A.1 Symmetries in physics

A.1.1 Derivation of the Poincaré algebra

Perhaps the simplest way to derive these is via the infinite-dimensional representation of the generators as differential operators acting on functions of spacetime $ψ (x^{μ})$ :

\begin{matrix} \begin{aligned} P_{μ} & = - i \partial_{μ}, \\ M_{μν} & = i (x_{μ} \partial_{ν} - x_{ν} \partial_{μ}) . \end{aligned} \end{matrix}

(A.1.1)

These should be familiar as the momentum and angular momentum operators from classical and quantum mechanics, generalized to include boosts and the time dimension.

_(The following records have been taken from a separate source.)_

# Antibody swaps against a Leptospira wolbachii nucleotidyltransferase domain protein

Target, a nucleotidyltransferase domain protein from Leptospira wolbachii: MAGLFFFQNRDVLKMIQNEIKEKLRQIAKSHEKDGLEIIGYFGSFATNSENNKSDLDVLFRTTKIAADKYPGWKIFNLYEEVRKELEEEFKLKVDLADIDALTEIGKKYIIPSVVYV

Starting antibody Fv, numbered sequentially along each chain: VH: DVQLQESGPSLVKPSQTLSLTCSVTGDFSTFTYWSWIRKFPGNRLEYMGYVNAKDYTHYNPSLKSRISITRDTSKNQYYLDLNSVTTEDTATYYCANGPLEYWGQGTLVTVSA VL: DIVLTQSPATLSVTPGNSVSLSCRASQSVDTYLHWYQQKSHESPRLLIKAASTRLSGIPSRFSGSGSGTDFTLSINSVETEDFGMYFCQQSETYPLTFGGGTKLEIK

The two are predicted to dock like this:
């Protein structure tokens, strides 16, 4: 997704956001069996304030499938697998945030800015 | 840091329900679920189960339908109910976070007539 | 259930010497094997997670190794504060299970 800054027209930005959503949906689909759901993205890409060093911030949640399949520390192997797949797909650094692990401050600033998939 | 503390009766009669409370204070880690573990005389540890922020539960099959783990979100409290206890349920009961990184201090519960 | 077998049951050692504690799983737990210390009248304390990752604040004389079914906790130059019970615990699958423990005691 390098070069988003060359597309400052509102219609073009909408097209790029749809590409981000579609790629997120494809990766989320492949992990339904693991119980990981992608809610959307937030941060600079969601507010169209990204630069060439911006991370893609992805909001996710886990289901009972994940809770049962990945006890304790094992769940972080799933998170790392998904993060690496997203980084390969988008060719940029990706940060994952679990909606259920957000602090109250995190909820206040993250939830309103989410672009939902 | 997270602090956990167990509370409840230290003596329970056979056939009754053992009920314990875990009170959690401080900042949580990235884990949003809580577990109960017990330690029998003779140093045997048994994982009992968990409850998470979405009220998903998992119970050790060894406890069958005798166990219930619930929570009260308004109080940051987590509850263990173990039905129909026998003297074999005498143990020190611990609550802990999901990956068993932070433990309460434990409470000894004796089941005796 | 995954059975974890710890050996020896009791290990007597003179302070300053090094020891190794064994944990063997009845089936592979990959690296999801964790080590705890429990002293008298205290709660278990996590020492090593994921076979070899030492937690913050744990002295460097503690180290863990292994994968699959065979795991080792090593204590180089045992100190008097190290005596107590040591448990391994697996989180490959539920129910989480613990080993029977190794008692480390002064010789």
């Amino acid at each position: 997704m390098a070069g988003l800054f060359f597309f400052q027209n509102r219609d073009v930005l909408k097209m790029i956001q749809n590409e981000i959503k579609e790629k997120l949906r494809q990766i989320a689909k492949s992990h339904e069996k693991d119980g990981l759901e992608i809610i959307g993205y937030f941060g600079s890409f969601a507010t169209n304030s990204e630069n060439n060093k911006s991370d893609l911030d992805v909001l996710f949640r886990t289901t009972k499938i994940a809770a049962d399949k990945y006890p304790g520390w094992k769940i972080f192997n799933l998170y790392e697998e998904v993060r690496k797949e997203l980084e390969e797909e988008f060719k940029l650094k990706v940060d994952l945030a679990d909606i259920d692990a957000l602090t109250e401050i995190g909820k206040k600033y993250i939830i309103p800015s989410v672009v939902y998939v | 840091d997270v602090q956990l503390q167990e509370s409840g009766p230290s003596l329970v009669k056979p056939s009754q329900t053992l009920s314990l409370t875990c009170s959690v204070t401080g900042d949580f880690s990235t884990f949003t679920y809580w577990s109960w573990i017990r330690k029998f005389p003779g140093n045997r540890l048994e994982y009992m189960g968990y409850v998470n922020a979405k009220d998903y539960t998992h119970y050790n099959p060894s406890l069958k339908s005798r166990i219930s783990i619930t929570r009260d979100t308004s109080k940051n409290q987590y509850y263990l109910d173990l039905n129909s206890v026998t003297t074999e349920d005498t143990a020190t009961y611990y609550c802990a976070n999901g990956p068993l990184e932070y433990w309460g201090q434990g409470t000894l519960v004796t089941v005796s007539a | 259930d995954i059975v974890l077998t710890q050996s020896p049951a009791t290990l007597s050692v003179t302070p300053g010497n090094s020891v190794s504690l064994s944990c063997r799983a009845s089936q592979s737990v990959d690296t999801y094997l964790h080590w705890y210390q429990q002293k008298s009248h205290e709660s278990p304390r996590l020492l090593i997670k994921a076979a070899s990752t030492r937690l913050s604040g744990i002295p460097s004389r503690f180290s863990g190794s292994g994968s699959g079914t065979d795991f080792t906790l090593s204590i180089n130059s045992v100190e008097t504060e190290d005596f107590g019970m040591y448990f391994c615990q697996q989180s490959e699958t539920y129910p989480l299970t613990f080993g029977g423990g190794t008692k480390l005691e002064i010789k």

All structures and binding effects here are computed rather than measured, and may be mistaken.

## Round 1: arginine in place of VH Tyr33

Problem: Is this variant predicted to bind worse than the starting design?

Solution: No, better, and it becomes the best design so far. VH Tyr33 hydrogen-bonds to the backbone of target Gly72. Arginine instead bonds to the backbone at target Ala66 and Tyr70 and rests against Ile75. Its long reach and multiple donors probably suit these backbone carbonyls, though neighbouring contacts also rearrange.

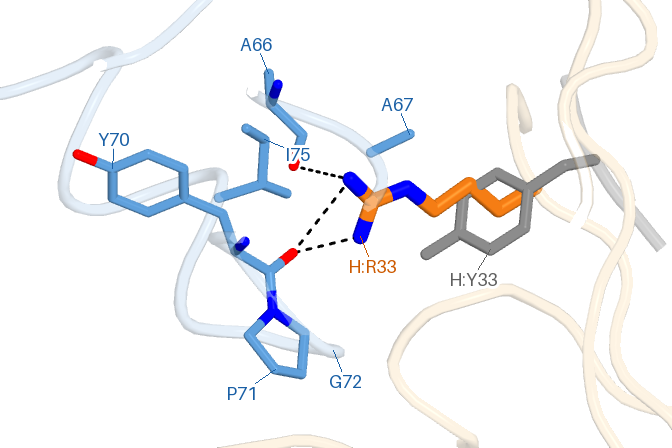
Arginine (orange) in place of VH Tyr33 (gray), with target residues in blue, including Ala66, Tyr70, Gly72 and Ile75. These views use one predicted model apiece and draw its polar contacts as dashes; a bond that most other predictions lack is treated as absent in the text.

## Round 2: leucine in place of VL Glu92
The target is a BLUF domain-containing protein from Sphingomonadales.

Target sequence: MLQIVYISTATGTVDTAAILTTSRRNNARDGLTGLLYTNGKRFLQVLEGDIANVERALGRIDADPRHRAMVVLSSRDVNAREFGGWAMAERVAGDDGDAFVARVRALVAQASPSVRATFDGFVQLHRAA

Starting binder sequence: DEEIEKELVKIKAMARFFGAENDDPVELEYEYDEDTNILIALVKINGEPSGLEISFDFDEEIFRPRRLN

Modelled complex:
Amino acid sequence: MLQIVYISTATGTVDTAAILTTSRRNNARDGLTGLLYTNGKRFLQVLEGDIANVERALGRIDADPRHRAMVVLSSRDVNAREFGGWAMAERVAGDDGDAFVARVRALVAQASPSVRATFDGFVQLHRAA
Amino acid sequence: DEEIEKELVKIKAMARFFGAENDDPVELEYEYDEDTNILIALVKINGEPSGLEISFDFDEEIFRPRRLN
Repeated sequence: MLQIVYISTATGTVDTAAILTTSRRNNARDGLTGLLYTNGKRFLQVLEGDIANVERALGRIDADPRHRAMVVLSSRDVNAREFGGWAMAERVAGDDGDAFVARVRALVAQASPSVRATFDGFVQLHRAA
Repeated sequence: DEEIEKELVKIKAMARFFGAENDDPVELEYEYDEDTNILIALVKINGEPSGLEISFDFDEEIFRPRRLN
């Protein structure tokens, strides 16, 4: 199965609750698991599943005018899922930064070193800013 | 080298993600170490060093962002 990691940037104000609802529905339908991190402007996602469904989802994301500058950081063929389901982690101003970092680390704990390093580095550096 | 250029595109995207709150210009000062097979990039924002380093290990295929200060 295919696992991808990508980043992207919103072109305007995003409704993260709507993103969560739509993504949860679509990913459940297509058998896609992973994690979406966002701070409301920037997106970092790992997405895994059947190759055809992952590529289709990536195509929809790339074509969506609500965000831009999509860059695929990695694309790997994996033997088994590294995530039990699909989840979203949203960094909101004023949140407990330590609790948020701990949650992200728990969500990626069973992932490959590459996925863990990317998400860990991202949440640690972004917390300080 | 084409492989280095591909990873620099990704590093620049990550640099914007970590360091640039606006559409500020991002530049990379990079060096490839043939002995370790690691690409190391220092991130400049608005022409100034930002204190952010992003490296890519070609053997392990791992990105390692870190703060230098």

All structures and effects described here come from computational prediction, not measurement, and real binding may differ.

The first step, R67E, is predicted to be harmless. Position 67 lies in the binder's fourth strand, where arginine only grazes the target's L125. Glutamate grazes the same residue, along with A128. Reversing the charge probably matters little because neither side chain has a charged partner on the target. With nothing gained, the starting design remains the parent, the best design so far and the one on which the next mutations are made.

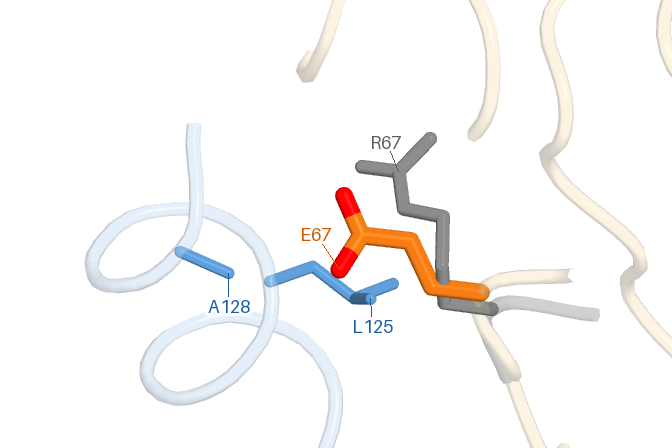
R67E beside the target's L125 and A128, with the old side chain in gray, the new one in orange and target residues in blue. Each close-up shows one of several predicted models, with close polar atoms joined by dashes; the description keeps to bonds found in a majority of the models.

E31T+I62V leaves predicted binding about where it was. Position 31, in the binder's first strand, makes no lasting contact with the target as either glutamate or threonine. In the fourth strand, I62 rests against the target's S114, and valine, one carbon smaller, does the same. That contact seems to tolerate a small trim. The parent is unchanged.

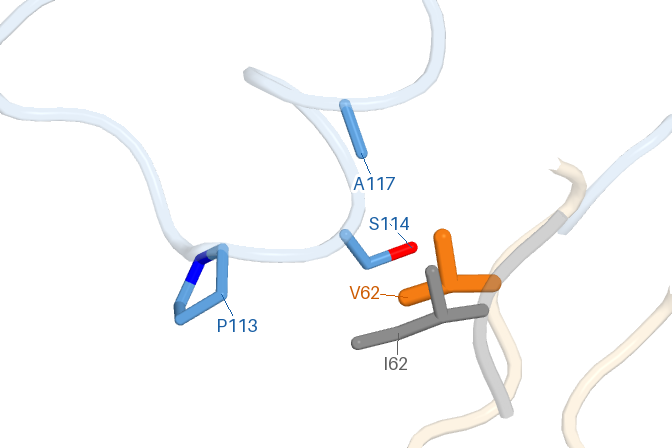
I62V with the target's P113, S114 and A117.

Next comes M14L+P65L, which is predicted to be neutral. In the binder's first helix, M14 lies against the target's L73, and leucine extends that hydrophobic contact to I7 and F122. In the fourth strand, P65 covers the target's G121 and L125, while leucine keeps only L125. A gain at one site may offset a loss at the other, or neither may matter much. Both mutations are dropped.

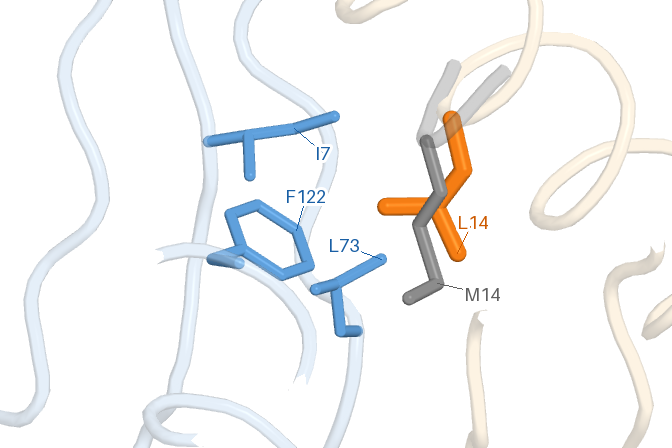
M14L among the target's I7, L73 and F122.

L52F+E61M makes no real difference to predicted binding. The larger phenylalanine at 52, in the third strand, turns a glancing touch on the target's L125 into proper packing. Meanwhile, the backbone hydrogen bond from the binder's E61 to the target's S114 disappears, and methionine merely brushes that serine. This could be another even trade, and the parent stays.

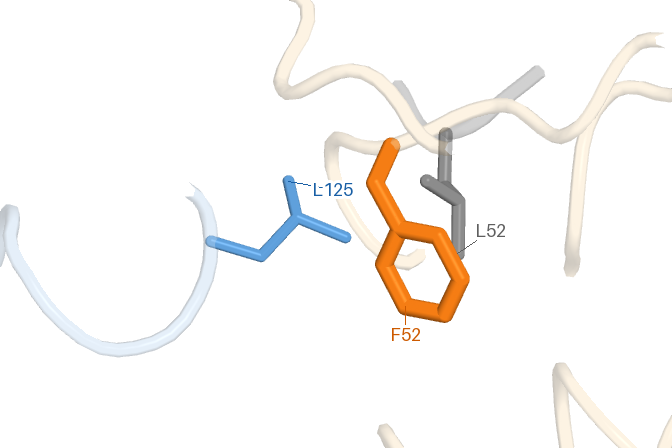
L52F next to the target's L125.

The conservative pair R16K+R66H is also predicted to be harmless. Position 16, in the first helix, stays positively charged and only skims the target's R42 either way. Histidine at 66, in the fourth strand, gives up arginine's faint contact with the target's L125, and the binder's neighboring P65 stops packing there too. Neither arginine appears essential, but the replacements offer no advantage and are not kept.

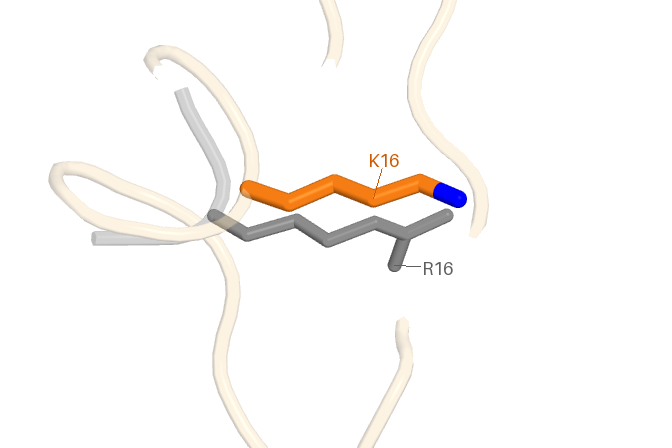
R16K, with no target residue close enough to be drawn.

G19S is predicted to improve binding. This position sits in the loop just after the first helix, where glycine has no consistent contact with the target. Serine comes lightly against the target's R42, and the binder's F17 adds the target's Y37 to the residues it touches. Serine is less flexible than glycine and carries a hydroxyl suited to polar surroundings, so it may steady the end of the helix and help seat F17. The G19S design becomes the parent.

Thus, for example,

\begin{matrix} \begin{aligned} [M_{0 i}, P_{j}] ψ (x^{μ}) & = (- i^{2}) [x_{0} \partial_{i} - x_{i} \partial_{0}, \partial_{j}] ψ \\ = [(x_{0} \partial_{i} \partial_{j} - x_{i} \partial_{0} \partial_{j}) - (\partial_{j} (x_{0} \partial_{i}) - \partial_{j} (x_{i} \partial_{0}))] ψ \\ = [(x_{0} \partial_{i} \partial_{j} - x_{i} \partial_{0} \partial_{j}) - (x_{0} \partial_{i} \partial_{j} - η_{ij} \partial_{0} - x_{i} \partial_{0} \partial_{j})] ψ \\ = η_{ij} \partial_{0} ψ \\ = i η_{ij} P_{0} ψ . \end{aligned} \end{matrix}

(A.1.2)

The rest of the commutation relations in Eqs. 2.3.10 and 2.3.12 can be derived similarly.